Each line below that carries the string "some" must appear in the answer.

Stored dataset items
□ □ □

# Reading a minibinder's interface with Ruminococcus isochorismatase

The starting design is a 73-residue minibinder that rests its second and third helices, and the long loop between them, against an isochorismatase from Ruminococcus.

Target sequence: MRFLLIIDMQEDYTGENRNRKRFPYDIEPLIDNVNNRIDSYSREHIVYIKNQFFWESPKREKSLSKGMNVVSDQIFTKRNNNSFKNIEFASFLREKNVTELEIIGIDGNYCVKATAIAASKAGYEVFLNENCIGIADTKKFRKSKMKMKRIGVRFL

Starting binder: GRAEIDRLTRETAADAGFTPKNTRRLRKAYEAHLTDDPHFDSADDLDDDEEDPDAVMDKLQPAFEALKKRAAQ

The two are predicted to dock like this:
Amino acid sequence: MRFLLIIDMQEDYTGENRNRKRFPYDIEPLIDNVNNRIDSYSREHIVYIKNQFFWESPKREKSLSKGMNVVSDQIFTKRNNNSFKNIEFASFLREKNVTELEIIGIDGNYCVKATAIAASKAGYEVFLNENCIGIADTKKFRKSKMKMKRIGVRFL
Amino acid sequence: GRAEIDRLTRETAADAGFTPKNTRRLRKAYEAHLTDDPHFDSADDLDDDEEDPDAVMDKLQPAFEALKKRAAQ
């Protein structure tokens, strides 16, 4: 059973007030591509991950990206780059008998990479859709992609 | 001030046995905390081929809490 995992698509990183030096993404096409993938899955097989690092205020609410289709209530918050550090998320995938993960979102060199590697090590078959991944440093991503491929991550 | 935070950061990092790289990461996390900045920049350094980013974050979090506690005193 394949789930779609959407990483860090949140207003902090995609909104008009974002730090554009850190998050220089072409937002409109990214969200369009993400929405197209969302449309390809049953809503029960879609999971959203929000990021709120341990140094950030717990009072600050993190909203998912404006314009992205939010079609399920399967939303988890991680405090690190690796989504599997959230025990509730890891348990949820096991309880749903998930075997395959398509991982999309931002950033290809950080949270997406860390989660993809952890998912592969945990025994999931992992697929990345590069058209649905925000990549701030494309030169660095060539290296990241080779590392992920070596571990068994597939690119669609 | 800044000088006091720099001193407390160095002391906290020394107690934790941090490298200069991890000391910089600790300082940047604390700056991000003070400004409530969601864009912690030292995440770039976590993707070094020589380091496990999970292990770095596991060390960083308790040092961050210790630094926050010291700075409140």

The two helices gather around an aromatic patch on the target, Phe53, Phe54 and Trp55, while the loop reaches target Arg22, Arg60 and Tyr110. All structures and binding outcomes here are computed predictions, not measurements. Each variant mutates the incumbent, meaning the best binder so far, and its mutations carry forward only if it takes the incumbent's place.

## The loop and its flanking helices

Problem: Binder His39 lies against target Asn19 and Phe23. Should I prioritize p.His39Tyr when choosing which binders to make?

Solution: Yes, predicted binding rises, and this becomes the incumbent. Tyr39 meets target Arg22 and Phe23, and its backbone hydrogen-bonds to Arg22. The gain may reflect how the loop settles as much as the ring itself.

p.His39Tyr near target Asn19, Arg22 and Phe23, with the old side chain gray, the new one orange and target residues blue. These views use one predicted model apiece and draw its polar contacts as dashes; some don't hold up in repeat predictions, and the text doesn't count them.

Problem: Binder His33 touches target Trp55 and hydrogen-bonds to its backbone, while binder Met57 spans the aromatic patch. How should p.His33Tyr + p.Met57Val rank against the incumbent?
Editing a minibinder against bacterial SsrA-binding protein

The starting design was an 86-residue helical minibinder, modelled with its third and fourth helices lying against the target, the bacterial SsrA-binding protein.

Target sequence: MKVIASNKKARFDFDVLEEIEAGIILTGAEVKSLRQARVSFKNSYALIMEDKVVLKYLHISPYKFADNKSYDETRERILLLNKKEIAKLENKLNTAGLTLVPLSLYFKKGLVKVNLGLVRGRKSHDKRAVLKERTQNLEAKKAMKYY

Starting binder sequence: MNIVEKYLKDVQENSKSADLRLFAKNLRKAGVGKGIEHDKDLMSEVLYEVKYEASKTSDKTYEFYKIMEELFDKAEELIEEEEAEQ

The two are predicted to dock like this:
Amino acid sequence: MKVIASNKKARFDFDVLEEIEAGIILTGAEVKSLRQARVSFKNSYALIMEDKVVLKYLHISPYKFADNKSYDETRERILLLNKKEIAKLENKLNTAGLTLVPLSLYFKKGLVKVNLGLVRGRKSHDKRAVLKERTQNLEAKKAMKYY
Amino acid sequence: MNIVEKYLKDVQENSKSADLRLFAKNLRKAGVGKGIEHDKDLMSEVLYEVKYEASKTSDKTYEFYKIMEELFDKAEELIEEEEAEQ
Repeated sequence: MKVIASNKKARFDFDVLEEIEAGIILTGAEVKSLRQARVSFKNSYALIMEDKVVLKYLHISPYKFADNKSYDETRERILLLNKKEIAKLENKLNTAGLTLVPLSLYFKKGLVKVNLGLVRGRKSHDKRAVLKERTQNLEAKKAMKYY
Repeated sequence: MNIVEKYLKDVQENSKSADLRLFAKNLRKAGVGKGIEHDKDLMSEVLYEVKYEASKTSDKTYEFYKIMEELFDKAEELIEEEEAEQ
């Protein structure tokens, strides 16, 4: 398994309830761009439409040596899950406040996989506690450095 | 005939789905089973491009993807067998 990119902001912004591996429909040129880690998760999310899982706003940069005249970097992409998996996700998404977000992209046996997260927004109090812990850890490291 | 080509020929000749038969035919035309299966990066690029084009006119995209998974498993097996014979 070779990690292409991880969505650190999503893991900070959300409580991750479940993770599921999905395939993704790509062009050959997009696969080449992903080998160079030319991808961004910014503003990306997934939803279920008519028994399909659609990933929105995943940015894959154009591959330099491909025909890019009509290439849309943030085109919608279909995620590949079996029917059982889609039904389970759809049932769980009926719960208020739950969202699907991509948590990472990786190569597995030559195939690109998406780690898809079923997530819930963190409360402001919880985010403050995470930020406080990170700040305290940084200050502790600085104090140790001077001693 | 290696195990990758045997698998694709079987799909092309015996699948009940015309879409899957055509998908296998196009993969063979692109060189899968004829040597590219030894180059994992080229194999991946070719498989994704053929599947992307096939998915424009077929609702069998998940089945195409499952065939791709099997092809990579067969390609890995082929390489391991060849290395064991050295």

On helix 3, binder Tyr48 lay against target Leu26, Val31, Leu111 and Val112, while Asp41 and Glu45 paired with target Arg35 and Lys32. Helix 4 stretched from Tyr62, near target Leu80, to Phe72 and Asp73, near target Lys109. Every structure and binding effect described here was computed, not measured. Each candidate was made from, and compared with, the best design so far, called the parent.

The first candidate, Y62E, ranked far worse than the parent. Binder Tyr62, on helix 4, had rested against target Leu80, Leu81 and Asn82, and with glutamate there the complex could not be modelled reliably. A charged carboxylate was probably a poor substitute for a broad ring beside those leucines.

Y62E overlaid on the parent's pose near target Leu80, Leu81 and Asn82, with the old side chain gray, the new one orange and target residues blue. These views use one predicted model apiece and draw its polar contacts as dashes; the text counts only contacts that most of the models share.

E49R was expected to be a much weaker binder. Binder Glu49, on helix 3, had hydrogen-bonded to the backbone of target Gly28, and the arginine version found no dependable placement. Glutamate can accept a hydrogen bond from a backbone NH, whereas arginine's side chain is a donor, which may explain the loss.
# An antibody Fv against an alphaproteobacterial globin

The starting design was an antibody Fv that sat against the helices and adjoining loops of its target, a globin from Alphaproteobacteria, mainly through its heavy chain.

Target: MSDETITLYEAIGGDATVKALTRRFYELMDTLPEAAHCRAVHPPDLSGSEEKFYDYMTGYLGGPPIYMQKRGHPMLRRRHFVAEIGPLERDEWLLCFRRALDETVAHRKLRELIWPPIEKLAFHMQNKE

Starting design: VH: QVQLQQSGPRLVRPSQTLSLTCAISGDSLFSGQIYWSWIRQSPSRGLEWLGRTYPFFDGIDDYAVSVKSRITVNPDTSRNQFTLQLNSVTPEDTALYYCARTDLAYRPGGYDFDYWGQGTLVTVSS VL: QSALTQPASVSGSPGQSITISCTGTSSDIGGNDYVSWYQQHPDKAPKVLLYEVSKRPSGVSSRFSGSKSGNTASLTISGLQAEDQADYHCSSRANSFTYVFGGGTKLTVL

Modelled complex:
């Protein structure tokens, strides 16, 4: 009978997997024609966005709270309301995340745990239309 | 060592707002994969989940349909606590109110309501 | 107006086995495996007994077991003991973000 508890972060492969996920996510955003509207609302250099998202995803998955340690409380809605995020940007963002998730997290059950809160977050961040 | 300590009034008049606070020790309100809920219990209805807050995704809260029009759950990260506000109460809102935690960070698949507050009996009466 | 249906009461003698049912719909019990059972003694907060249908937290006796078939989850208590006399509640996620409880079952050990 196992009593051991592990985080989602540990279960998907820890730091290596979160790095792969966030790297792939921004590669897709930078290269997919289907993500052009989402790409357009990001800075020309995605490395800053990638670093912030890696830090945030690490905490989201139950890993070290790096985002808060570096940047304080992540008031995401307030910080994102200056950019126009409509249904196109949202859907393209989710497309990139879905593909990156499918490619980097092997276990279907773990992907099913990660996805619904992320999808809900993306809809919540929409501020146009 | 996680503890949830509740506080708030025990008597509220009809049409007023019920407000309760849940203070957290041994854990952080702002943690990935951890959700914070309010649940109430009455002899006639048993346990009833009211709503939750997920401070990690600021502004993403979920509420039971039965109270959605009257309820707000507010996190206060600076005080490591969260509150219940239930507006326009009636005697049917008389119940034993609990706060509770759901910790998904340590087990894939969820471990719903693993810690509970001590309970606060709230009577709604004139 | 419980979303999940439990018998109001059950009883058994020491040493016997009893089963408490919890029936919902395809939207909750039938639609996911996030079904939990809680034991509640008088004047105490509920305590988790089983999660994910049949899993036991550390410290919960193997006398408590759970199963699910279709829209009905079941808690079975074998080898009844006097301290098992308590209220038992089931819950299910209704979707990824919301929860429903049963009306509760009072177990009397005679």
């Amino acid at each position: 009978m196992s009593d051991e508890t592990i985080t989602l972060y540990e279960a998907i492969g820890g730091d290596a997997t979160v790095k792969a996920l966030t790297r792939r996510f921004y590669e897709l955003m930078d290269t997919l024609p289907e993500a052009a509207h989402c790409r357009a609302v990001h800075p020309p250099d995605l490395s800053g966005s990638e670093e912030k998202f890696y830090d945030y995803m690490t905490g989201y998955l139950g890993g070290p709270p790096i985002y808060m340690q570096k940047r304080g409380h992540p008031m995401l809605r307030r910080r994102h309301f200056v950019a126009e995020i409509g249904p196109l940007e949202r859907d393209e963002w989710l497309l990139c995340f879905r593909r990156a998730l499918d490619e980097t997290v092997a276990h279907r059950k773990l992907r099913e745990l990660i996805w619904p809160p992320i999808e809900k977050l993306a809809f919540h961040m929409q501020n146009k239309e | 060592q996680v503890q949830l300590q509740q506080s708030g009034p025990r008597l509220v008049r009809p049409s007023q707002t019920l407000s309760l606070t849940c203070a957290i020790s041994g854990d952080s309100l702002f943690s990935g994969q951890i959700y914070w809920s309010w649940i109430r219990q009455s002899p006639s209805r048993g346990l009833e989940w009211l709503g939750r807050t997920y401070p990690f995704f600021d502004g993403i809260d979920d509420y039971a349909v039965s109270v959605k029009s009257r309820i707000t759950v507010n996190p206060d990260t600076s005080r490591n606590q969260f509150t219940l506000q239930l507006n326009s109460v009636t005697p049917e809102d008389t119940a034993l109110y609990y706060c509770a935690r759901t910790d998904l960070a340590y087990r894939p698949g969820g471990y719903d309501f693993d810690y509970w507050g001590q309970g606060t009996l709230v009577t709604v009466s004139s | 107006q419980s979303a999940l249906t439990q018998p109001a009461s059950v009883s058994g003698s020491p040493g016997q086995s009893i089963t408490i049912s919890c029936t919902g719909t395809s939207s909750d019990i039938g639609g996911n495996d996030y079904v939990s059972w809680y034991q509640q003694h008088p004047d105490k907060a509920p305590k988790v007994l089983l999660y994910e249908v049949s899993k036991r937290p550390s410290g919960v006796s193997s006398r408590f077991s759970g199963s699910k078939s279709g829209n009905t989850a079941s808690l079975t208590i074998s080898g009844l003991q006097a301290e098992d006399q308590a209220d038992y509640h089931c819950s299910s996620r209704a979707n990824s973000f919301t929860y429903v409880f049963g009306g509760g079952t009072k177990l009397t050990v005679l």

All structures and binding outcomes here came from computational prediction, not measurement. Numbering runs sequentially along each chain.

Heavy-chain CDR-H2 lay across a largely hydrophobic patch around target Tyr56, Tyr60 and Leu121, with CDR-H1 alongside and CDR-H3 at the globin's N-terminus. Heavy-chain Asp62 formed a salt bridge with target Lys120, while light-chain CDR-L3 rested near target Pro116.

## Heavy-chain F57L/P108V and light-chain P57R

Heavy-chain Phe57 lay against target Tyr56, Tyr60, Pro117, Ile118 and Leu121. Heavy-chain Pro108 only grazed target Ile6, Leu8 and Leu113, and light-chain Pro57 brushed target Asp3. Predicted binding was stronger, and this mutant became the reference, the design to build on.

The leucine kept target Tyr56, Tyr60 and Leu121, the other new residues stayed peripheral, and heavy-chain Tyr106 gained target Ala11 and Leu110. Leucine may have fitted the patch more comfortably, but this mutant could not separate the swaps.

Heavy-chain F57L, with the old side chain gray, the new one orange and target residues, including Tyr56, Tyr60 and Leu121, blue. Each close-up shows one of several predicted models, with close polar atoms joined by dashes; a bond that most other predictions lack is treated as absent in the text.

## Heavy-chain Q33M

□ □ □

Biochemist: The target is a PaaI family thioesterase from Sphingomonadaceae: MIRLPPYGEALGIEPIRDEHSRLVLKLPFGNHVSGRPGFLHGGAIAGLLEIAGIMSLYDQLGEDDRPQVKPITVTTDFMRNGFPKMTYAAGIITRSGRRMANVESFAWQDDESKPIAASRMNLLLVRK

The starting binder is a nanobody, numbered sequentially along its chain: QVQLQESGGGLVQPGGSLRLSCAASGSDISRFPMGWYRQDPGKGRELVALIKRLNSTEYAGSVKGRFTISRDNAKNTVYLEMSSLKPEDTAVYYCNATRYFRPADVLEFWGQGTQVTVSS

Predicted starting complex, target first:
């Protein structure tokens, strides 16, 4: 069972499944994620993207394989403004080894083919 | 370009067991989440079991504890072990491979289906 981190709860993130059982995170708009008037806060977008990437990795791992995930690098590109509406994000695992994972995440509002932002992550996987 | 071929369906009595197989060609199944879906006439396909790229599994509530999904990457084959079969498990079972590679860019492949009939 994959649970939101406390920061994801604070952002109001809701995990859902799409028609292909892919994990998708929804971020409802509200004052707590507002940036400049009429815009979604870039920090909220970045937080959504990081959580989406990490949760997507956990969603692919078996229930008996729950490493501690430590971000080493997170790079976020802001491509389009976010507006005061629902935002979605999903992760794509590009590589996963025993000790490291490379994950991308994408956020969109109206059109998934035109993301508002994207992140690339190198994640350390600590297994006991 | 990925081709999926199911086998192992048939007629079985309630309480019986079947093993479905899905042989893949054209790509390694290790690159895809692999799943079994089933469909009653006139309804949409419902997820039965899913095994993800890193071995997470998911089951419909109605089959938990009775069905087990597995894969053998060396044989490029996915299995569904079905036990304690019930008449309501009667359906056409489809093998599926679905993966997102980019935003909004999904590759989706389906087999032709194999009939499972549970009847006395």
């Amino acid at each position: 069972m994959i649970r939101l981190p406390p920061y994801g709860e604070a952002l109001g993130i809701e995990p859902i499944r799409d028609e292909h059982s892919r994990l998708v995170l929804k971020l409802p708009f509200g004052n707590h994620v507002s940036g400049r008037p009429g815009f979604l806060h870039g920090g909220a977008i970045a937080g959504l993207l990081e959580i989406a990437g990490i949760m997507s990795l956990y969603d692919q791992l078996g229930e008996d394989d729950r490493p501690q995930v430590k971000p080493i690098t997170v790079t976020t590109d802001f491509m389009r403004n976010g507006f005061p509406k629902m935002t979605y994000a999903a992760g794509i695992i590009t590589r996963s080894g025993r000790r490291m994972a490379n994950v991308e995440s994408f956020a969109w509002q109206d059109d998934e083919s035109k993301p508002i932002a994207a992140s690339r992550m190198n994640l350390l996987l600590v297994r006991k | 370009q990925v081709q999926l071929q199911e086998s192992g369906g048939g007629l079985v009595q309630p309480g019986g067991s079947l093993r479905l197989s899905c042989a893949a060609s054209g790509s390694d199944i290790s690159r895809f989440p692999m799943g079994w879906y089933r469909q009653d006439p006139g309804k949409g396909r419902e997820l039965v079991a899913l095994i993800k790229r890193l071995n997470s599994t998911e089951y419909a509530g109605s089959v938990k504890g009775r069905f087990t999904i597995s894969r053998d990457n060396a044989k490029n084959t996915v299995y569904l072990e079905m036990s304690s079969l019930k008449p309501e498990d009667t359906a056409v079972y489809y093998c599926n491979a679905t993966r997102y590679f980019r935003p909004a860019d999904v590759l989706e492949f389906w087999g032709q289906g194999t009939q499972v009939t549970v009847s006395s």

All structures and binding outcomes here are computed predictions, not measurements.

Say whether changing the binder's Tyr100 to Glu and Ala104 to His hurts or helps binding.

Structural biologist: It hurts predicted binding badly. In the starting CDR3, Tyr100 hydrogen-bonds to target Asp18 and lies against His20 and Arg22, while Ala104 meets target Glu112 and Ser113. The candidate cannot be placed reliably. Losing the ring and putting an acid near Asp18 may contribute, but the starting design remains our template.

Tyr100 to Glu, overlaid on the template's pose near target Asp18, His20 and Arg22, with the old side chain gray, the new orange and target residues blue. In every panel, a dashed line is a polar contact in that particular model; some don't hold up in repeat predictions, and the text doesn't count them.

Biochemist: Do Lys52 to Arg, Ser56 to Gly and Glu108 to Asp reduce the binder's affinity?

□ □ □

[RESPONSE TO THIS EXERCISE]:
p.His39Tyr near target Asn19, Arg22 and Phe23, with the old side chain gray, the new one orange and target residues blue. These views use one predicted model apiece and draw its polar contacts as dashes; some don't hold up in repeat predictions, and the text doesn't count them.
Tyr100 to Glu, overlaid on the template's pose near target Asp18, His20 and Arg22, with the old side chain gray, the new orange and target residues blue. In every panel, a dashed line is a polar contact in that particular model; some don't hold up in repeat predictions, and the text doesn't count them.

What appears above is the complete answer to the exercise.